### Task objective
Output nothing but the lines from the first line of the entries to the line with "Computed backbone of", inclusive, exactly as they read.

*** Supplied material

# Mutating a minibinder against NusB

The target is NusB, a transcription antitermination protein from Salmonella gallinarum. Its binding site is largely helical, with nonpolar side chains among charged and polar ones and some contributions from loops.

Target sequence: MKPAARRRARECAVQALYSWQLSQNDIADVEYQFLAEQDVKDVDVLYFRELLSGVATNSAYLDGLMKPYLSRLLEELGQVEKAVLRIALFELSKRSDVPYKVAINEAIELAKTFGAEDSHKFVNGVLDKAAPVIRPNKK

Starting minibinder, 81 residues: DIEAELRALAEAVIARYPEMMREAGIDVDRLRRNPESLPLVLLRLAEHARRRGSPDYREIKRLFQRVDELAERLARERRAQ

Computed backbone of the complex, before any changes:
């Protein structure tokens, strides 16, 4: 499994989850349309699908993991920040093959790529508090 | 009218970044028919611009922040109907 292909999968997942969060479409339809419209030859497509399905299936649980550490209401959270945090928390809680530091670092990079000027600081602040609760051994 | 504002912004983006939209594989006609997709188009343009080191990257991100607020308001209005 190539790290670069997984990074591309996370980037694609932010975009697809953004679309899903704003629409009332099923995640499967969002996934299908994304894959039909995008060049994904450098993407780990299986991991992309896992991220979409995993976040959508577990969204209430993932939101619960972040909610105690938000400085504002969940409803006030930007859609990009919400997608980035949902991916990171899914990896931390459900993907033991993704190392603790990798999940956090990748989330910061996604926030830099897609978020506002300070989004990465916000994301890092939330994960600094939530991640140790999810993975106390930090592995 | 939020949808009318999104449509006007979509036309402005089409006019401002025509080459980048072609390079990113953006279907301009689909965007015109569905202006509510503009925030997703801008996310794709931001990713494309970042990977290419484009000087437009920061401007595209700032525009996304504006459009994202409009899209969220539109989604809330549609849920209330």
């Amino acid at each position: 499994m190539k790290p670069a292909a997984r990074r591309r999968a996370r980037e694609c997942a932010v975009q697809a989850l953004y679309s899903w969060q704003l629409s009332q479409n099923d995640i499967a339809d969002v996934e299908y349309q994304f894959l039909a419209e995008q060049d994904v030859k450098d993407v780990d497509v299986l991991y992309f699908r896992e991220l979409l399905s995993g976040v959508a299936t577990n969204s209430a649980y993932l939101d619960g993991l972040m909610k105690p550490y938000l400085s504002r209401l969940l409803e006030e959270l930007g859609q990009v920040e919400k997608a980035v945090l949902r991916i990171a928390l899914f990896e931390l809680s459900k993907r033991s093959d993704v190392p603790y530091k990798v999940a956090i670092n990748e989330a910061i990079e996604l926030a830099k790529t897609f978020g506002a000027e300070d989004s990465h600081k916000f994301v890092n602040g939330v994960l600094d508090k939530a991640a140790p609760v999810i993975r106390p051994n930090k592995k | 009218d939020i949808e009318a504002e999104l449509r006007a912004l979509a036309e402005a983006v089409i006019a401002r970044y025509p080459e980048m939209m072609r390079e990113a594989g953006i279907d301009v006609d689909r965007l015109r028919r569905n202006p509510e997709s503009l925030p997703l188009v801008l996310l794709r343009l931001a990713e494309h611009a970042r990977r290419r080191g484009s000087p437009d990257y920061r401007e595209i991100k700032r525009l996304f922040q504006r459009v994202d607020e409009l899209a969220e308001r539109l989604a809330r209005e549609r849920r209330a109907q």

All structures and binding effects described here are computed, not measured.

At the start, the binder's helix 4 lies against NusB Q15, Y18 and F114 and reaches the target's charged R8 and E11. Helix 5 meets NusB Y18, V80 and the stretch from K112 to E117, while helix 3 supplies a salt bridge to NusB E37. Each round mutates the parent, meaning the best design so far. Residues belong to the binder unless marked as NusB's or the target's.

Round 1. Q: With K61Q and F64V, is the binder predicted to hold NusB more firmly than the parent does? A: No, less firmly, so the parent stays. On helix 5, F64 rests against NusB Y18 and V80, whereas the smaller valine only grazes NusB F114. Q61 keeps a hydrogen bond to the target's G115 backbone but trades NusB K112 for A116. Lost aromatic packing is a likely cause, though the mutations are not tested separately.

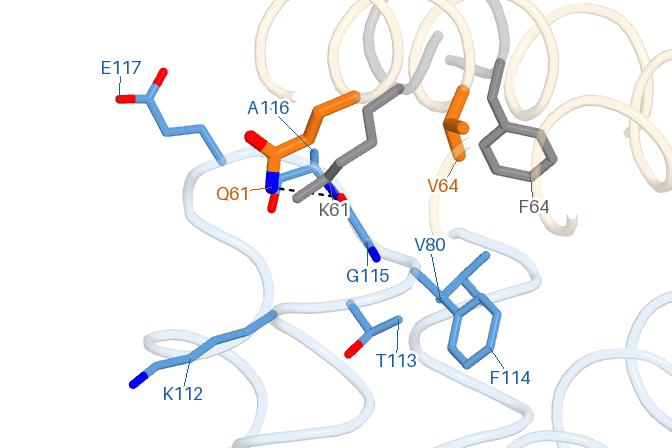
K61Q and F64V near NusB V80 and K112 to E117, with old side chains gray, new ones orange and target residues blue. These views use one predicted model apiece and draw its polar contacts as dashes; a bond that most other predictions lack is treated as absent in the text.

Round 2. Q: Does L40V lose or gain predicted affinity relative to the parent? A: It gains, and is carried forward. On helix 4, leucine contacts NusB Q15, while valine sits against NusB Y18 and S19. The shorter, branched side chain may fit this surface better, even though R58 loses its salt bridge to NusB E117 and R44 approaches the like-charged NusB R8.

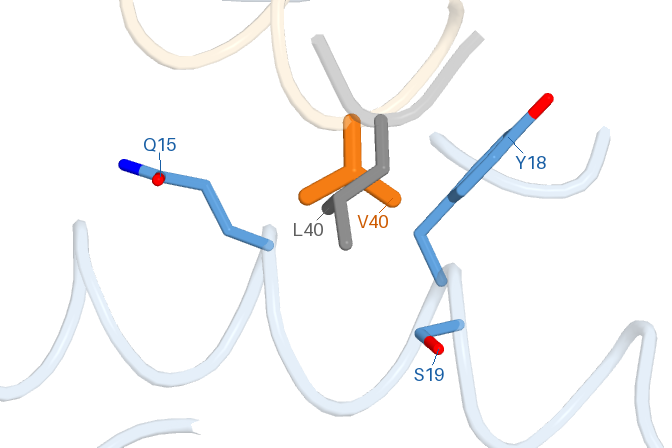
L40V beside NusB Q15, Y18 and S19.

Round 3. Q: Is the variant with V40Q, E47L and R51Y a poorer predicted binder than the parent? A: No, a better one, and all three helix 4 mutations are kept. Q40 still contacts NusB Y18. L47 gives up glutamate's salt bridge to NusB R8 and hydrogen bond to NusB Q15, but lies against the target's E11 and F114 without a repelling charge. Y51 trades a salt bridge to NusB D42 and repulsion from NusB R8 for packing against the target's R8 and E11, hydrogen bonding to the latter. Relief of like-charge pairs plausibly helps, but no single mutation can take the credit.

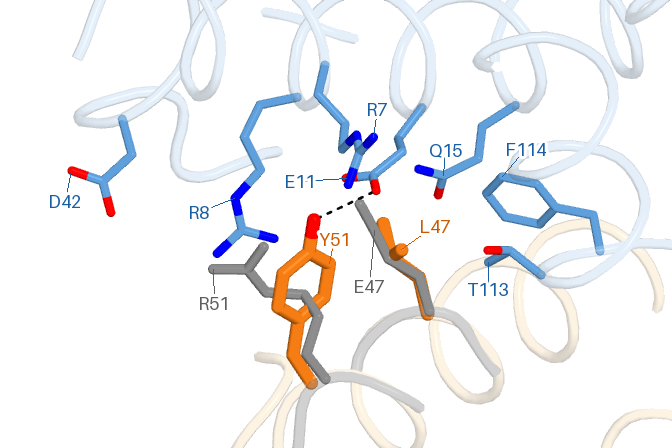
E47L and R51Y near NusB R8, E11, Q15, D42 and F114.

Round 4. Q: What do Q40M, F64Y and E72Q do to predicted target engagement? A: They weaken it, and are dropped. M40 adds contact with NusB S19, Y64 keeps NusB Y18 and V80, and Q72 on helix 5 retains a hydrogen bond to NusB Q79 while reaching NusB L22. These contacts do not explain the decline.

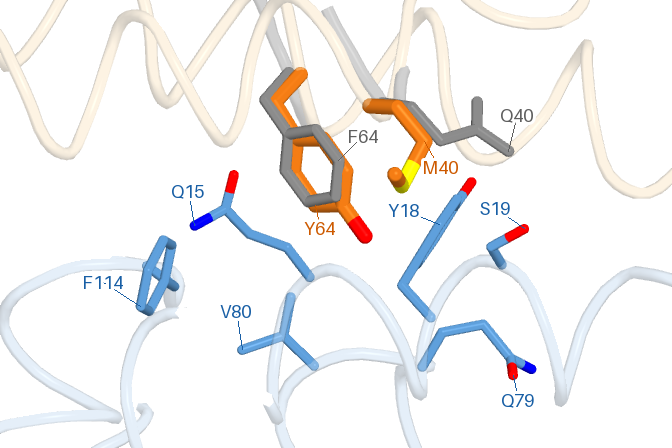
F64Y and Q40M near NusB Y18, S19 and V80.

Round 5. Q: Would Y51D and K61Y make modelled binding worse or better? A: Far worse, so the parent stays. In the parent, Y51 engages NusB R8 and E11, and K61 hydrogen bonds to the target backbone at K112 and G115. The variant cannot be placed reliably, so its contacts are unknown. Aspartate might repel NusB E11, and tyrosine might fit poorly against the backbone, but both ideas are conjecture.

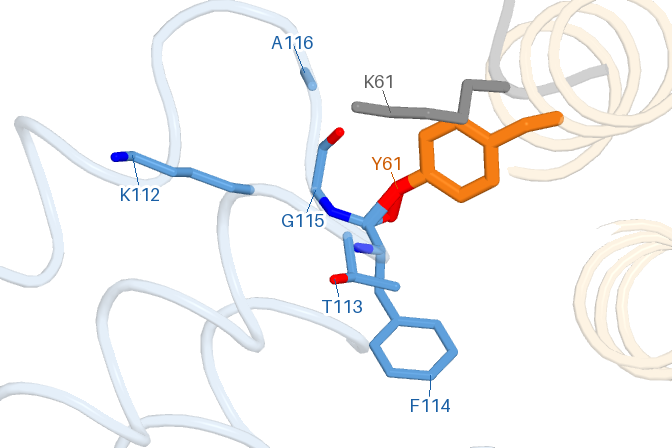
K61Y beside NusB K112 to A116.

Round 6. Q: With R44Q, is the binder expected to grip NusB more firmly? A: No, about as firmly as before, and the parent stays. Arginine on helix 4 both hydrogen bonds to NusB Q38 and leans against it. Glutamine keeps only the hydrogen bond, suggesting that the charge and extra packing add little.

******

### Answer to this exercise
# Mutating a minibinder against NusB

The target is NusB, a transcription antitermination protein from Salmonella gallinarum. Its binding site is largely helical, with nonpolar side chains among charged and polar ones and some contributions from loops.

Target sequence: MKPAARRRARECAVQALYSWQLSQNDIADVEYQFLAEQDVKDVDVLYFRELLSGVATNSAYLDGLMKPYLSRLLEELGQVEKAVLRIALFELSKRSDVPYKVAINEAIELAKTFGAEDSHKFVNGVLDKAAPVIRPNKK

Starting minibinder, 81 residues: DIEAELRALAEAVIARYPEMMREAGIDVDRLRRNPESLPLVLLRLAEHARRRGSPDYREIKRLFQRVDELAERLARERRAQ

Computed backbone of the complex, before any changes:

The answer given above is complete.